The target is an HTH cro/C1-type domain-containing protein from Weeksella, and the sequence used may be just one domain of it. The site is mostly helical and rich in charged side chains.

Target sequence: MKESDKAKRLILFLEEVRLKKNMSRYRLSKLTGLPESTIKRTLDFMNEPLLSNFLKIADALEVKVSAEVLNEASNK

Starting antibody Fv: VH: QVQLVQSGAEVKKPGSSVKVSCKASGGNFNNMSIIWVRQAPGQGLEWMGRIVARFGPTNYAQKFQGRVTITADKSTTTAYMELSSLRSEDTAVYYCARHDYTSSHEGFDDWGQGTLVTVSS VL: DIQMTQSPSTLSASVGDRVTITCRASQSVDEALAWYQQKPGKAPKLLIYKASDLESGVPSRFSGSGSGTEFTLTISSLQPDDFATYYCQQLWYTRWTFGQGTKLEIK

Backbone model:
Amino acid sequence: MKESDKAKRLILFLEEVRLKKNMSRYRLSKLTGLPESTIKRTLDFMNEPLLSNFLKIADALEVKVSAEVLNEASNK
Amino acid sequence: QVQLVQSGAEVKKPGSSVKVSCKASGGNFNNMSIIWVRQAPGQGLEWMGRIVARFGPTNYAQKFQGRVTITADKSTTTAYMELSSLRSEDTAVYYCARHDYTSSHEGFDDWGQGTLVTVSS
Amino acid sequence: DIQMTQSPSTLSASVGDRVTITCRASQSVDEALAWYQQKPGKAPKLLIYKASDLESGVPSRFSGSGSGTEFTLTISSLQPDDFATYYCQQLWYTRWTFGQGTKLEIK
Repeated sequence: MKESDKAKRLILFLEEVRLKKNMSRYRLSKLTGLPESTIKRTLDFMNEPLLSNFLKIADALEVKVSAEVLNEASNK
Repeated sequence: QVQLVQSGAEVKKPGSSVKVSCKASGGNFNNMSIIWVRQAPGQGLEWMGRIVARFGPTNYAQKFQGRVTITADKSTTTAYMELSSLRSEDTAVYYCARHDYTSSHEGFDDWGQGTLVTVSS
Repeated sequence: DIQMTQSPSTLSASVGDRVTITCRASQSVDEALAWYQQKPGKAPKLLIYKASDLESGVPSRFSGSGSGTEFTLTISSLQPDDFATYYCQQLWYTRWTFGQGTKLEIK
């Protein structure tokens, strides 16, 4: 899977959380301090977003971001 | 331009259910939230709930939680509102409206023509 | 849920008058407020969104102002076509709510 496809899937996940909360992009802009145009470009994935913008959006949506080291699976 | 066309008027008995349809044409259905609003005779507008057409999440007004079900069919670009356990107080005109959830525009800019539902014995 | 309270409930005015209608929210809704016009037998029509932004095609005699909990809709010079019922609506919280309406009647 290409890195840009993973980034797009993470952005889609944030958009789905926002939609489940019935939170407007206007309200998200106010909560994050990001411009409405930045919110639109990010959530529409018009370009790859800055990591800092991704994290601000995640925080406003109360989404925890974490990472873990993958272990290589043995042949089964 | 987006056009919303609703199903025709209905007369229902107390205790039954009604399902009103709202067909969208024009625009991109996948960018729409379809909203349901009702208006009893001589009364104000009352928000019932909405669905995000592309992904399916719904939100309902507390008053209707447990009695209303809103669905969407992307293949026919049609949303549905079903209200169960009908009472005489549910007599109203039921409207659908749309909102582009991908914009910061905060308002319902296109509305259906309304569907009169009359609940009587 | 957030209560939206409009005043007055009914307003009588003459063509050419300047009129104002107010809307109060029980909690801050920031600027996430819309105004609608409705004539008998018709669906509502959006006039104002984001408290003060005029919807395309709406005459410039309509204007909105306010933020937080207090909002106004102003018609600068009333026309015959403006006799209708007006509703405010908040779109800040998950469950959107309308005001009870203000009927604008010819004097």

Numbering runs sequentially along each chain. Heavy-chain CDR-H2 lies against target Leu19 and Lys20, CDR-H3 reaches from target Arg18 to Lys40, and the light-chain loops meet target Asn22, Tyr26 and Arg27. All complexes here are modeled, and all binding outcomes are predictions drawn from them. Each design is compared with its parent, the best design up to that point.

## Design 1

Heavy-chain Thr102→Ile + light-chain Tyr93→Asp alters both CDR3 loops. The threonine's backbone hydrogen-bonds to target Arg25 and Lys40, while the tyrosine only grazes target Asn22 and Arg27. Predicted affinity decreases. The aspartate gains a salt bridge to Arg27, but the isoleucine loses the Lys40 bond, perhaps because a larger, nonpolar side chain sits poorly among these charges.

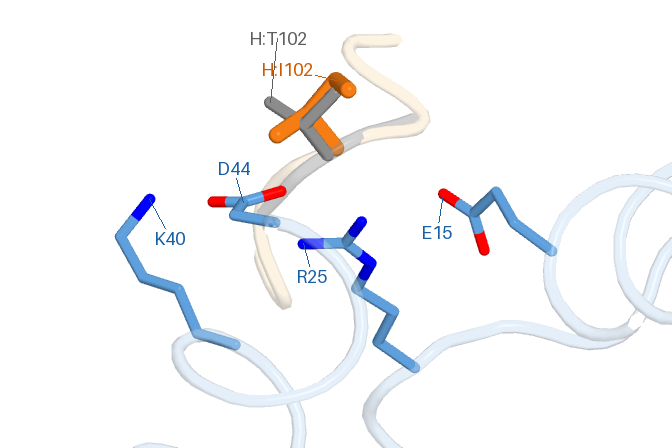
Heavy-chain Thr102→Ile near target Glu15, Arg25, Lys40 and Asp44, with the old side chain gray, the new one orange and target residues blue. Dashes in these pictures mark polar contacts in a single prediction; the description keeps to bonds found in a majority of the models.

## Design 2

-=-=-=-=-

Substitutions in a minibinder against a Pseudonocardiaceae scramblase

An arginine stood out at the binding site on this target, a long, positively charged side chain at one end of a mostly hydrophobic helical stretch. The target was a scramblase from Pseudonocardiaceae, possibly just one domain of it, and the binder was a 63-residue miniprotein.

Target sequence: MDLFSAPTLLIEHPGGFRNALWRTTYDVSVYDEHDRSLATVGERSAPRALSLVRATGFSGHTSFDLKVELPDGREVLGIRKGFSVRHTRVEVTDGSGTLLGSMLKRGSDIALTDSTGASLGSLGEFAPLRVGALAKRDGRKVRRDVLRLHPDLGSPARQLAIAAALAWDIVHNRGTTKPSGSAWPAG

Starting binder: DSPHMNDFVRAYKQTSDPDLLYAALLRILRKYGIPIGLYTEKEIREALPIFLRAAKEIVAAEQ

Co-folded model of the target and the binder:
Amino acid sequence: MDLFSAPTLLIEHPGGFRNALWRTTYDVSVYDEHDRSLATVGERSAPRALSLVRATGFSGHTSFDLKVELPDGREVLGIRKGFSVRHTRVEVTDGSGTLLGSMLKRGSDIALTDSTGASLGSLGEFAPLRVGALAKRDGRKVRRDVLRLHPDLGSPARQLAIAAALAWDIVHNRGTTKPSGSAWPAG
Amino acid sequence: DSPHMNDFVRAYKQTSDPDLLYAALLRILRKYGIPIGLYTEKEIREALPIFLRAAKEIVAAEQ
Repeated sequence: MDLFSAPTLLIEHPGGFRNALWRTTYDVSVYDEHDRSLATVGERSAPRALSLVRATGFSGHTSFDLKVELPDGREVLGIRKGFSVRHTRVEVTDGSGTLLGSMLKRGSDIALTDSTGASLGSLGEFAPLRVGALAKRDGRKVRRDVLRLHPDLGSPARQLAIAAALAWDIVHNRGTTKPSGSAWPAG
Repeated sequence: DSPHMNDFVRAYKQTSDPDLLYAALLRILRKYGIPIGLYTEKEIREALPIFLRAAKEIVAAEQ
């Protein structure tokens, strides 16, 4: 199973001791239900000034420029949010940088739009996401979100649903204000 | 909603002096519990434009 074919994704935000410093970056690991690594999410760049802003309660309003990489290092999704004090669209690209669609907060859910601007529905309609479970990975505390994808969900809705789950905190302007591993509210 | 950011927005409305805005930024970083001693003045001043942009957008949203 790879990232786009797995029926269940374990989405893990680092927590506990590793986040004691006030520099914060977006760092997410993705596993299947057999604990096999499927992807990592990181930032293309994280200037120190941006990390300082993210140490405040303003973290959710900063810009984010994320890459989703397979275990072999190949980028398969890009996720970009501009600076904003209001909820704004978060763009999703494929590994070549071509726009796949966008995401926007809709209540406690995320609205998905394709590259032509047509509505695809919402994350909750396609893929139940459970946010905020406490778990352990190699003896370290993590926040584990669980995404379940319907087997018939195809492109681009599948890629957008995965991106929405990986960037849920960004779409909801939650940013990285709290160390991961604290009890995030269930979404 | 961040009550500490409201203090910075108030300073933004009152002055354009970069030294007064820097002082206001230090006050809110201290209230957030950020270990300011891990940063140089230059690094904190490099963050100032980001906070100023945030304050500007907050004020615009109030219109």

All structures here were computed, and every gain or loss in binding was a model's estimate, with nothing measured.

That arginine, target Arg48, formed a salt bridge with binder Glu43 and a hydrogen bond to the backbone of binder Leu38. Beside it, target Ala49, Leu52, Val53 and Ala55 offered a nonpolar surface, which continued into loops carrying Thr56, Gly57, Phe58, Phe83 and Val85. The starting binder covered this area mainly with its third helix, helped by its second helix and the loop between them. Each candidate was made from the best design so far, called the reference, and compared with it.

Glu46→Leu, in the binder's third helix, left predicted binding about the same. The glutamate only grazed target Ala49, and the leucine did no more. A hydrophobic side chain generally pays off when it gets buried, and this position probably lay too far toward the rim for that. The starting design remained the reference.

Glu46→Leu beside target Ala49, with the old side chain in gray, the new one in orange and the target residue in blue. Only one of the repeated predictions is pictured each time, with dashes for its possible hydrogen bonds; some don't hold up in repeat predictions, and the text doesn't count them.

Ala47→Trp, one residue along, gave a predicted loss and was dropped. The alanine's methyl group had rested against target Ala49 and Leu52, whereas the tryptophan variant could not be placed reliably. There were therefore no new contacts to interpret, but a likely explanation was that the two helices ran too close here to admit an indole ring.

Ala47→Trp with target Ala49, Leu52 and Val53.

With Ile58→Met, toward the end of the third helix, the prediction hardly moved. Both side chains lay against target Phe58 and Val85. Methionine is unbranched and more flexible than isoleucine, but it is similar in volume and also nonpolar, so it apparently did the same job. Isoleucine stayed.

-=-=-=-=-

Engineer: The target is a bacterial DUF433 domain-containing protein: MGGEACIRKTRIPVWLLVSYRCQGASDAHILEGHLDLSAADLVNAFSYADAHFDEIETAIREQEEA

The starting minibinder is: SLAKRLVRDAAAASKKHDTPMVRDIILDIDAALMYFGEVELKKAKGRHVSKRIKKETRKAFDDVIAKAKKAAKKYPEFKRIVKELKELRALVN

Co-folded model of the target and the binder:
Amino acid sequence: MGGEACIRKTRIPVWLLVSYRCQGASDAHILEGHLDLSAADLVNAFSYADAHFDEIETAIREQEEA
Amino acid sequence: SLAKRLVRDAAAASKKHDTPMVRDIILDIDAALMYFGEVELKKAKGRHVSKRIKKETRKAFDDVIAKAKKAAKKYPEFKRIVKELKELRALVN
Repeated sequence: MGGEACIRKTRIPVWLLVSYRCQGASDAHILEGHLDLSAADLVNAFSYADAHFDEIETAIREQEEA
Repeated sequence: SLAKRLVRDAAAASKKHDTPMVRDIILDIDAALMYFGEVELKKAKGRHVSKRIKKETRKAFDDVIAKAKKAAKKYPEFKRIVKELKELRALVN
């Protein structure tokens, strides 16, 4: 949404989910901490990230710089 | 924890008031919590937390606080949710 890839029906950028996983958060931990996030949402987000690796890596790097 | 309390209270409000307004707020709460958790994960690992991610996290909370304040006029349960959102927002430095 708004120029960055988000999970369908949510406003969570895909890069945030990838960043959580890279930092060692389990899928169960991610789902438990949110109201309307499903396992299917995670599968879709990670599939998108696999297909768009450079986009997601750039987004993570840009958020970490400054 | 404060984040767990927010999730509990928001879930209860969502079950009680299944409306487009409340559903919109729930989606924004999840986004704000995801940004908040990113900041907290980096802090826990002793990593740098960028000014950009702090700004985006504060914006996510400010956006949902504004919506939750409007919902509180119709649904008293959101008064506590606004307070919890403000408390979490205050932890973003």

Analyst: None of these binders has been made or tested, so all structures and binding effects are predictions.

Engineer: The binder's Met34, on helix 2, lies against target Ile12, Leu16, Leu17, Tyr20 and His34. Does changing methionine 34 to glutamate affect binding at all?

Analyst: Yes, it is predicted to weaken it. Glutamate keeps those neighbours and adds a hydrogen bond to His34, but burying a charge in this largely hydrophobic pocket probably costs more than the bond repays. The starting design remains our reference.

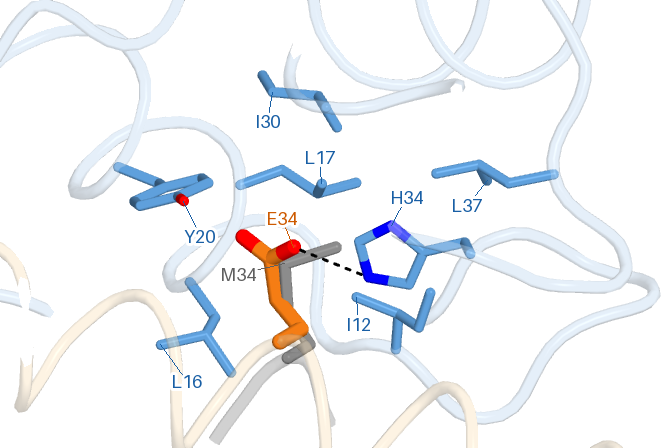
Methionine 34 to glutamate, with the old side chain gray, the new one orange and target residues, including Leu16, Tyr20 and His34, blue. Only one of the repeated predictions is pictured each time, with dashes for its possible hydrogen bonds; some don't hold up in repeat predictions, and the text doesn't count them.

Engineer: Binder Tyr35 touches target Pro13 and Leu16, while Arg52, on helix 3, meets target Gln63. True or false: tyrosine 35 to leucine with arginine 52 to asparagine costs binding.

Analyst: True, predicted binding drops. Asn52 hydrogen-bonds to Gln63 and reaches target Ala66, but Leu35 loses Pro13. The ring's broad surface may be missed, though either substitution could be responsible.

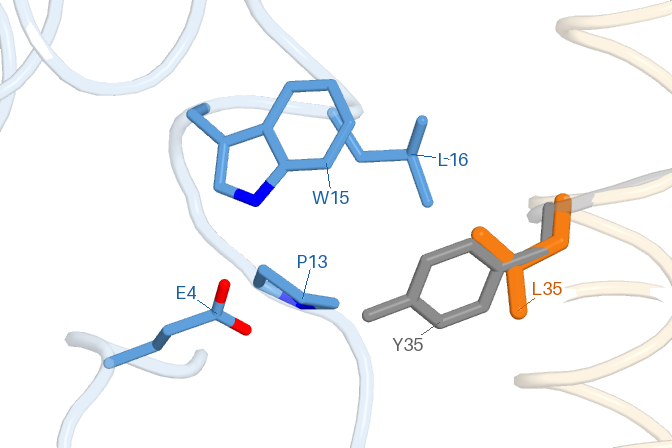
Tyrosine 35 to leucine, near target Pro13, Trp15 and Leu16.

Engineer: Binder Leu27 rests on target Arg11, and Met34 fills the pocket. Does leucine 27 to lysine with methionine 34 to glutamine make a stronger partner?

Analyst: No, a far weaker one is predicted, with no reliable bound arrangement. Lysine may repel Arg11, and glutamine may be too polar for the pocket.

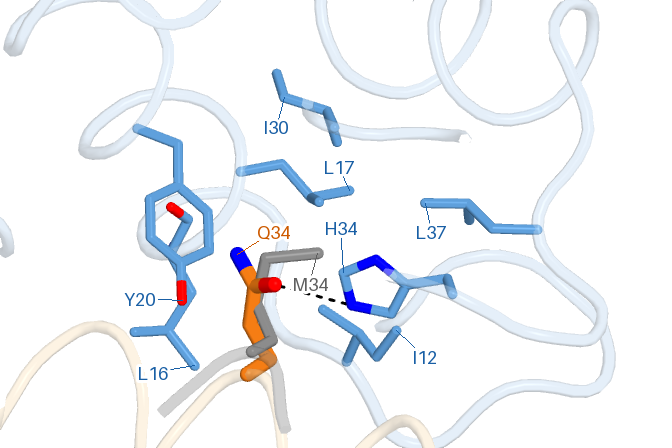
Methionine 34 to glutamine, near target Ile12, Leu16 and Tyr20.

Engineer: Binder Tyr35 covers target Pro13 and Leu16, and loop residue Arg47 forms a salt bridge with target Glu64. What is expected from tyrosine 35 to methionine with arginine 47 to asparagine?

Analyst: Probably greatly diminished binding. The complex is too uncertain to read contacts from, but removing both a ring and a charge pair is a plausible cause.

-=-=-=-=-

| WHAT TO PRODUCE |
Among the records above, only the lines between the line holding "Methionine 34 to glutamine, near" and the line holding "Engineer: Binder Tyr35 covers", inclusive, are to be output, exactly as written.

| ANSWER TO THE PROBLEM |
Methionine 34 to glutamine, near target Ile12, Leu16 and Tyr20.

Engineer: Binder Tyr35 covers target Pro13 and Leu16, and loop residue Arg47 forms a salt bridge with target Glu64. What is expected from tyrosine 35 to methionine with arginine 47 to asparagine?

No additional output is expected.